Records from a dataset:
*-*-*
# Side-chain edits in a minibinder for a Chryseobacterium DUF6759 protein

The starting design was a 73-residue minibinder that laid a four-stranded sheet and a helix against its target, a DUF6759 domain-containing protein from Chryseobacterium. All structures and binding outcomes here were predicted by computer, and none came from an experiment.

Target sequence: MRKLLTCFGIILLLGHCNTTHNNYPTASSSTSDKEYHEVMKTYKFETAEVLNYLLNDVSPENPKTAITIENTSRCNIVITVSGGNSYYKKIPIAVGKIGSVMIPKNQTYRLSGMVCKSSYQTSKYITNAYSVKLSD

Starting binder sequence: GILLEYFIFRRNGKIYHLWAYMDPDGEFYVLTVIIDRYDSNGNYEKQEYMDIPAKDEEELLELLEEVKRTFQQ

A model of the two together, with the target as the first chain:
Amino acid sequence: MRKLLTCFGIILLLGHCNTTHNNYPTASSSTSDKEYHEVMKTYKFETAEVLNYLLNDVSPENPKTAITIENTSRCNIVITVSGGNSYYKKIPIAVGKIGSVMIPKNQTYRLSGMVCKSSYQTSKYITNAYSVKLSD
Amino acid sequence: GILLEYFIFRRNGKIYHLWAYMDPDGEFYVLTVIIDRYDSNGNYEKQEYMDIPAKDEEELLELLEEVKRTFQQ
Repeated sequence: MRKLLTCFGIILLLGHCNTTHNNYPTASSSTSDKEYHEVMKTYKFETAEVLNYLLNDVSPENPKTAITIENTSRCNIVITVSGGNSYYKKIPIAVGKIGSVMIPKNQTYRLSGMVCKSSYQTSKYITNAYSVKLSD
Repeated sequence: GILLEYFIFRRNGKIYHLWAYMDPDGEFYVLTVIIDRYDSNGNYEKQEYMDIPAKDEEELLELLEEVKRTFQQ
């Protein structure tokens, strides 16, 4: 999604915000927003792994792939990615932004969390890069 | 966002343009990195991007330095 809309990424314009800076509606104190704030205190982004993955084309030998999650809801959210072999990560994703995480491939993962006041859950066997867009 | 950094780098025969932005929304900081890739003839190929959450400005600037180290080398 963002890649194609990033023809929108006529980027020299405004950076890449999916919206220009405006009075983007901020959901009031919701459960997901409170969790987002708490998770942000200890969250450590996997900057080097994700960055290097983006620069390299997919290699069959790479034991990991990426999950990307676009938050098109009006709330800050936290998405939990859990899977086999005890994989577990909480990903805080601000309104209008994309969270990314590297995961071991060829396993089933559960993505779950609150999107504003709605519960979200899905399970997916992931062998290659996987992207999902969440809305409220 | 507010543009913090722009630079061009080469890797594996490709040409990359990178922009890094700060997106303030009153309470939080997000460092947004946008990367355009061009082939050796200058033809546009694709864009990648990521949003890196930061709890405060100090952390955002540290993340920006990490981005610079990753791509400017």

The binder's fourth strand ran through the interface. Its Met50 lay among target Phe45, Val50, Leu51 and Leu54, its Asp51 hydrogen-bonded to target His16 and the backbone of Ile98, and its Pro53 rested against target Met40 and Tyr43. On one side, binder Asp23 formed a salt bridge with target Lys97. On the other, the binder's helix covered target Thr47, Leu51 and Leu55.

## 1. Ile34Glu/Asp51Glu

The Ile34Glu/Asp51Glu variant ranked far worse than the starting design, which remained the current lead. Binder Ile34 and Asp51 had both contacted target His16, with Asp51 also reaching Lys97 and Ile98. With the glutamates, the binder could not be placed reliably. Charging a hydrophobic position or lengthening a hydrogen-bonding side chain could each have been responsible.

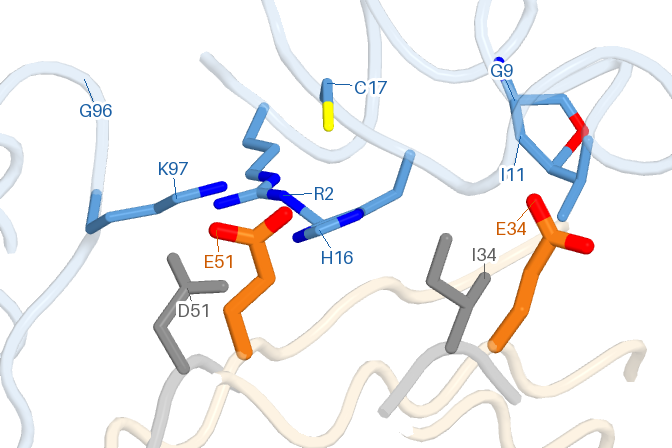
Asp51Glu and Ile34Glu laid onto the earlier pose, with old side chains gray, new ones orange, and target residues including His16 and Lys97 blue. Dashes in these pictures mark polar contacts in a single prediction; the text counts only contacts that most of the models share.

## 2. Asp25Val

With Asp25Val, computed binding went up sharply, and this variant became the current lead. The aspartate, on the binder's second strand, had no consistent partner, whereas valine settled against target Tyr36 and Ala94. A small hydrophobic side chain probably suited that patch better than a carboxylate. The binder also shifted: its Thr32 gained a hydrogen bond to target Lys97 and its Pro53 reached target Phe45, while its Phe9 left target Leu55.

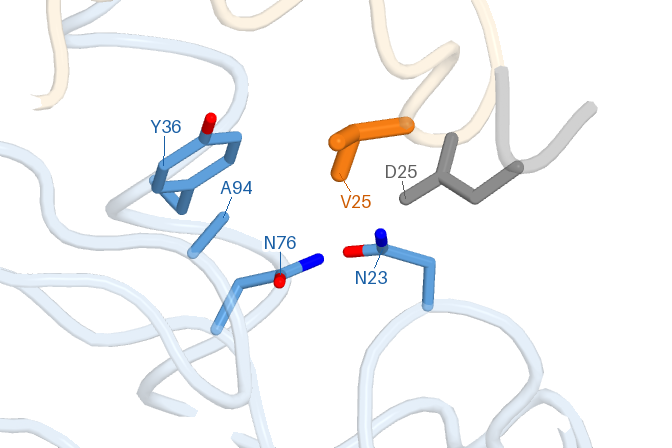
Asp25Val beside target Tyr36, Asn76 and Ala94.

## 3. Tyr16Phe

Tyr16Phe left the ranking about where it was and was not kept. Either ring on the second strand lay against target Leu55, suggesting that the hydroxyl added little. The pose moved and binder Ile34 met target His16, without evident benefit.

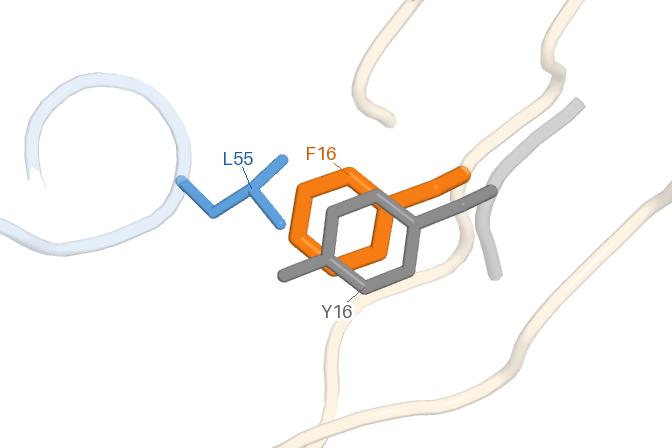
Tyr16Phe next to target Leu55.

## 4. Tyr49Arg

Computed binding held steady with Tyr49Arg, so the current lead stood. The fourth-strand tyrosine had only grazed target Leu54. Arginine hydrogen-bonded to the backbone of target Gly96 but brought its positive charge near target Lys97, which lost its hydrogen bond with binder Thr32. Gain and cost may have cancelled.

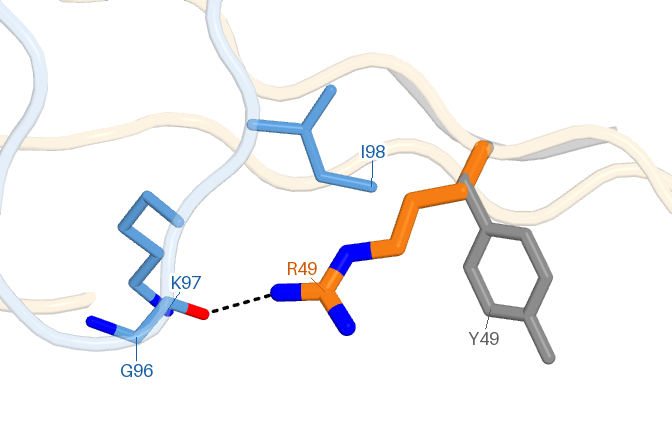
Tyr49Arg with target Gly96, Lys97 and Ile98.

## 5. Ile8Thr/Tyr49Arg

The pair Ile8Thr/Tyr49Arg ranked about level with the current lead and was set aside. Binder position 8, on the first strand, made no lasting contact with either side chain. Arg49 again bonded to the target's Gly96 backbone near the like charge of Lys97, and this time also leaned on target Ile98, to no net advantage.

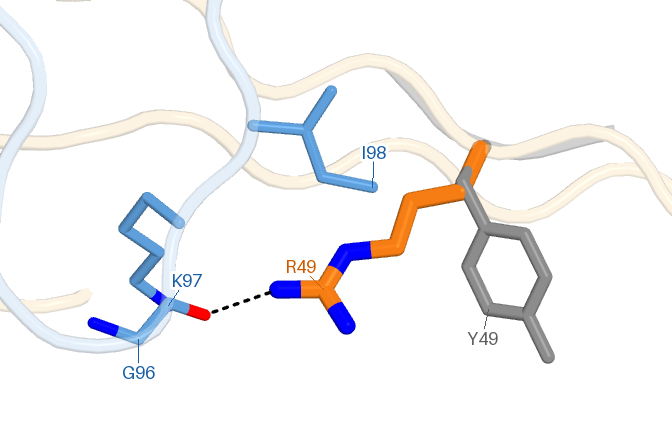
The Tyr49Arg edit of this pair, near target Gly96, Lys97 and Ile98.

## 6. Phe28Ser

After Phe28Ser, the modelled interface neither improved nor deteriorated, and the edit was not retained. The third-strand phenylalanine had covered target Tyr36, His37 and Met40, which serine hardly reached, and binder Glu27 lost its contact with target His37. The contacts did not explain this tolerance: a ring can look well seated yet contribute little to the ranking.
*-*-*
Requirement:
Your answer should consist of copies of the lines above that include the string "position".

Answer space:
The Ile34Glu/Asp51Glu variant ranked far worse than the starting design, which remained the current lead. Binder Ile34 and Asp51 had both contacted target His16, with Asp51 also reaching Lys97 and Ile98. With the glutamates, the binder could not be placed reliably. Charging a hydrophobic position or lengthening a hydrogen-bonding side chain could each have been responsible.
The pair Ile8Thr/Tyr49Arg ranked about level with the current lead and was set aside. Binder position 8, on the first strand, made no lasting contact with either side chain. Arg49 again bonded to the target's Gly96 backbone near the like charge of Lys97, and this time also leaned on target Ile98, to no net advantage.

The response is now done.